= Ketan Desai (urologist) =

Indian Urologist

Dr. Ketan Desai is an Indian urologist from Gujarat. He was head of Medical Council of India in 2001 when he was removed for corruption. Desai began teaching at B.J. Medical College, Ahmedabad following his graduation in 1983 and served as head of the urology department from 2005 until his resignation in 2010. He was president of the Indian Medical Association from 2001—2003 and the World Medical Association for the year 2016/2017.

==Early life and education==
Desai was raised in Gujarat’s Maroli village. He completed his school graduation from Hansraj Morarji Public School, where his father Dirubhai Desai was a teacher for the primary section. After school, he completed his MBBS and M.Ch in urology in the year 1983 from B.J. Medical College, Ahmedabad.

==Career==
In 1983, Desai became a professor in the urology department at B.J. Medical College in Ahmedabad after graduating from the school earlier that year. Desai was president of Gujarat Medical Council in the 1990s. He was appointed head of urology at B.J. Medical College from 2005 until his resignation in 2010.

In 2001, while Desai was head of the Medical Council of India (MCI), he was removed for corruption after the High Court of Delhi found him guilty of corrupt practices and abuse of power. He served as president of the Indian Medical Association (2001—2003) and Dental Council of India.

Desai returned to the MCI in 2007 and was again appointed president in 2009. In 2007 and 2009, he also ran for president of the World Medical Association (WMA). Desai was to be inaugurated in late 2010 but was arrested on 23 April 2010 and jailed on charges of corruption for conspiring to extract a 20 million rupee bribe from officials at Gian Sagar Medical College in the northern state of Punjab.

His medical practitioner's license was suspended by the MCI on 9 October 2010.

Desai became syndicate and senate member of the Gujarat University in November 2010 with most of the time uncontested.
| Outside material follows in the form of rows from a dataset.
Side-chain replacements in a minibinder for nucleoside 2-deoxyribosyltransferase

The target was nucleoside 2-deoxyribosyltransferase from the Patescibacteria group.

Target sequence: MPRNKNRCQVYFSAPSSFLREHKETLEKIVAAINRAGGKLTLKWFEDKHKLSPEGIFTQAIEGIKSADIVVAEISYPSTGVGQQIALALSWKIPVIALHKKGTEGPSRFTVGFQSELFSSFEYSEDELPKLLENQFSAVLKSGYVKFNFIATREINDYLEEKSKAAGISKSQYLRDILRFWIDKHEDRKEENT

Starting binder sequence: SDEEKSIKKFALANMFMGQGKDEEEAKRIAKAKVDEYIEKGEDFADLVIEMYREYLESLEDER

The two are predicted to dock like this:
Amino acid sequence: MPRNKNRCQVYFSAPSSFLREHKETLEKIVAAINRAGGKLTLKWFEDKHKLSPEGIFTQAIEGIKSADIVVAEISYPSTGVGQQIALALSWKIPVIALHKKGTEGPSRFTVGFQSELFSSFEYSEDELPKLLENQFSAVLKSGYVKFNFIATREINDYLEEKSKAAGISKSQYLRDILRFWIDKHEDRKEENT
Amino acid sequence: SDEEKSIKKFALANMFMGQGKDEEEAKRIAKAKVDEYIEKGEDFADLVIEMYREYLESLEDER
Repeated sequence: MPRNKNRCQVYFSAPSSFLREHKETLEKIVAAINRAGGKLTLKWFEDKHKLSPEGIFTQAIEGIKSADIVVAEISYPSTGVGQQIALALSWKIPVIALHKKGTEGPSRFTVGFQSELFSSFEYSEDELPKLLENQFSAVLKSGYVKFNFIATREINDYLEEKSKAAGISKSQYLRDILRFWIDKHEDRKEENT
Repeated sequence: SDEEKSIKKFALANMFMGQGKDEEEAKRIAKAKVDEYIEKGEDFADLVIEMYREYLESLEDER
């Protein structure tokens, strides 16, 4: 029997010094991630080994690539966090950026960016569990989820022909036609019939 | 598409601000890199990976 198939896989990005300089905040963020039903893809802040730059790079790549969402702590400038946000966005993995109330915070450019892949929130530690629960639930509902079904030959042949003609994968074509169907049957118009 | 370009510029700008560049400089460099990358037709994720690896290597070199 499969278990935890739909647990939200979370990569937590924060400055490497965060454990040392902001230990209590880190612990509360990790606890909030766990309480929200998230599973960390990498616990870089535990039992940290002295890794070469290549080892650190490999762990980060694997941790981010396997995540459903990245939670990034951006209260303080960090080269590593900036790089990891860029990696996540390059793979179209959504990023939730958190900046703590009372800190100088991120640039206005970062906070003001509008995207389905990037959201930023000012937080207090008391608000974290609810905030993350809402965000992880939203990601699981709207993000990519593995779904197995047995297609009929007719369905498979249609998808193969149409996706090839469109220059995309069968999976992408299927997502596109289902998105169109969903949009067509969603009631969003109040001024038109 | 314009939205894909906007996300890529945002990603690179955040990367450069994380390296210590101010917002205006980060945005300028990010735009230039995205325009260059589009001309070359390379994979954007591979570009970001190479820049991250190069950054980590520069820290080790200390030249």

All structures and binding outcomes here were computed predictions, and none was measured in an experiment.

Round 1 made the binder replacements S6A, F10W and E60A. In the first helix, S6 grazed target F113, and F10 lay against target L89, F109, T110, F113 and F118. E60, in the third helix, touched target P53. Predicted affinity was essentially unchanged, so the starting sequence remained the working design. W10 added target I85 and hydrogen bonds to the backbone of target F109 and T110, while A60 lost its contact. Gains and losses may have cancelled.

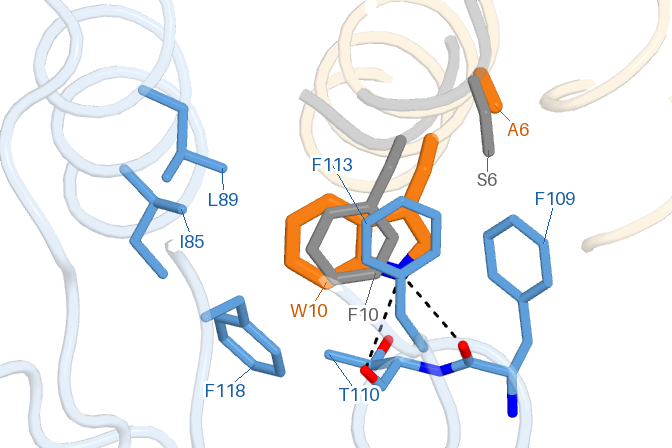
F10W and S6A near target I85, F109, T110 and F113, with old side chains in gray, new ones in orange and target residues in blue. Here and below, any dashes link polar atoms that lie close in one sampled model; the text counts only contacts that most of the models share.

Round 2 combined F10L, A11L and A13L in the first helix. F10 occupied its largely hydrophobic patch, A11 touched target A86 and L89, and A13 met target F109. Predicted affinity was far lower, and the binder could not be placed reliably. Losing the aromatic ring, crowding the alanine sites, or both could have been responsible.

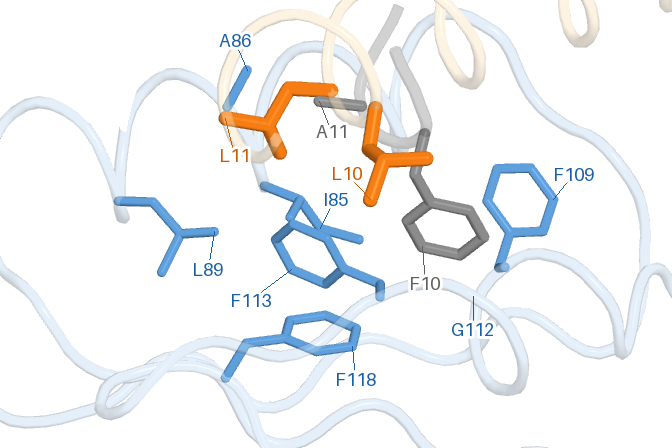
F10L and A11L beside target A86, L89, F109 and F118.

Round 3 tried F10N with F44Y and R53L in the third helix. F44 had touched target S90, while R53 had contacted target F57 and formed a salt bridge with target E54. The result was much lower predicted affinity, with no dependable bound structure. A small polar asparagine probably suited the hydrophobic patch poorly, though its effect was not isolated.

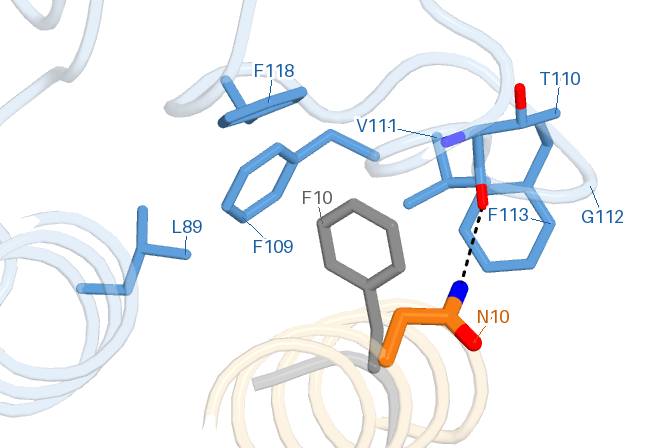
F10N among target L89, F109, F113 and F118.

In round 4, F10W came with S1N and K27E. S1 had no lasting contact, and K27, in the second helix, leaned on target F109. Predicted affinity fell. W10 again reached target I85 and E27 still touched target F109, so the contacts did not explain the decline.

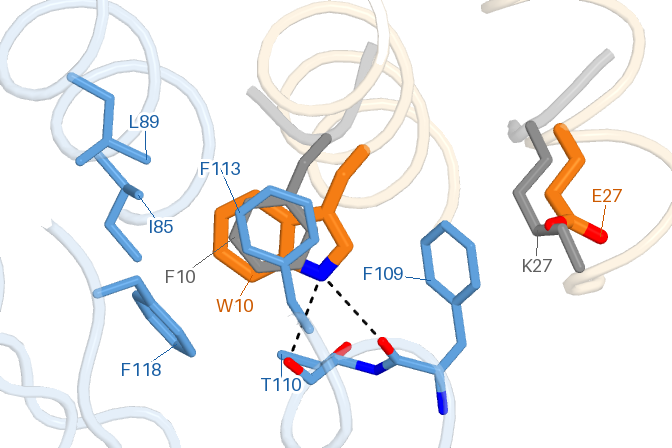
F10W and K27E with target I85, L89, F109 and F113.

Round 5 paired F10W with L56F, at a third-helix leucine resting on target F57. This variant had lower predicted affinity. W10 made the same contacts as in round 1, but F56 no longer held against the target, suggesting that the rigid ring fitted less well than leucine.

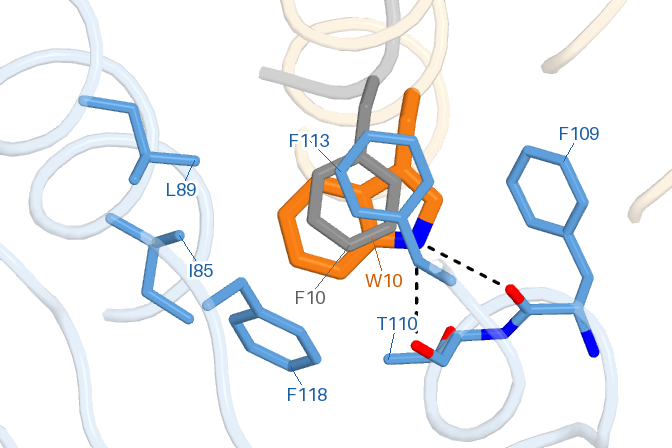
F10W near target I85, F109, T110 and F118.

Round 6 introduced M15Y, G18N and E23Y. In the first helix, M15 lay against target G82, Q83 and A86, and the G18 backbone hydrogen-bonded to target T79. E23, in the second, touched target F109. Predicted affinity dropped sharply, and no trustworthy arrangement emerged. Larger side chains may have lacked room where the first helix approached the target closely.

In 2013, the Gujarat University senate unanimously nominated him to the MCI, though he did not join. In late 2014, he participated in a public rally with health minister J. P. Nadda of the Bharatiya Janata Party.

He served as president of the WMA for the year 2016/2017.

Desai is a longtime member of Gujarat Medical Council. Desai is practicing urologist as of 2025. Gujarat all-India conference recognized him as diamond patron.

==Conspiracy and corruption allegations==
While serving as president of the MCI, Desai was arrested by the Central Bureau of Investigation (CBI) on 22 April 2010. Desai, alleged middle-man J. P. Singh and doctors Sukhwinder Singh and Kanwaljit Singh were booked under the Prevention of Corruption Act. The CBI recovered 1.5 kg of gold and 80 kg of silver from Desai's premises. Further, gold worth ₨ 35 lakhs were recovered from Desai's bank lockers in Ahmedabad. Following Desai's arrest, the MCI was dissolved by the President of India on 15 May 2010. However MCI continued to operate until it was fully abolished by the government on 25 September 2020 and replaced by the National Medical Commission.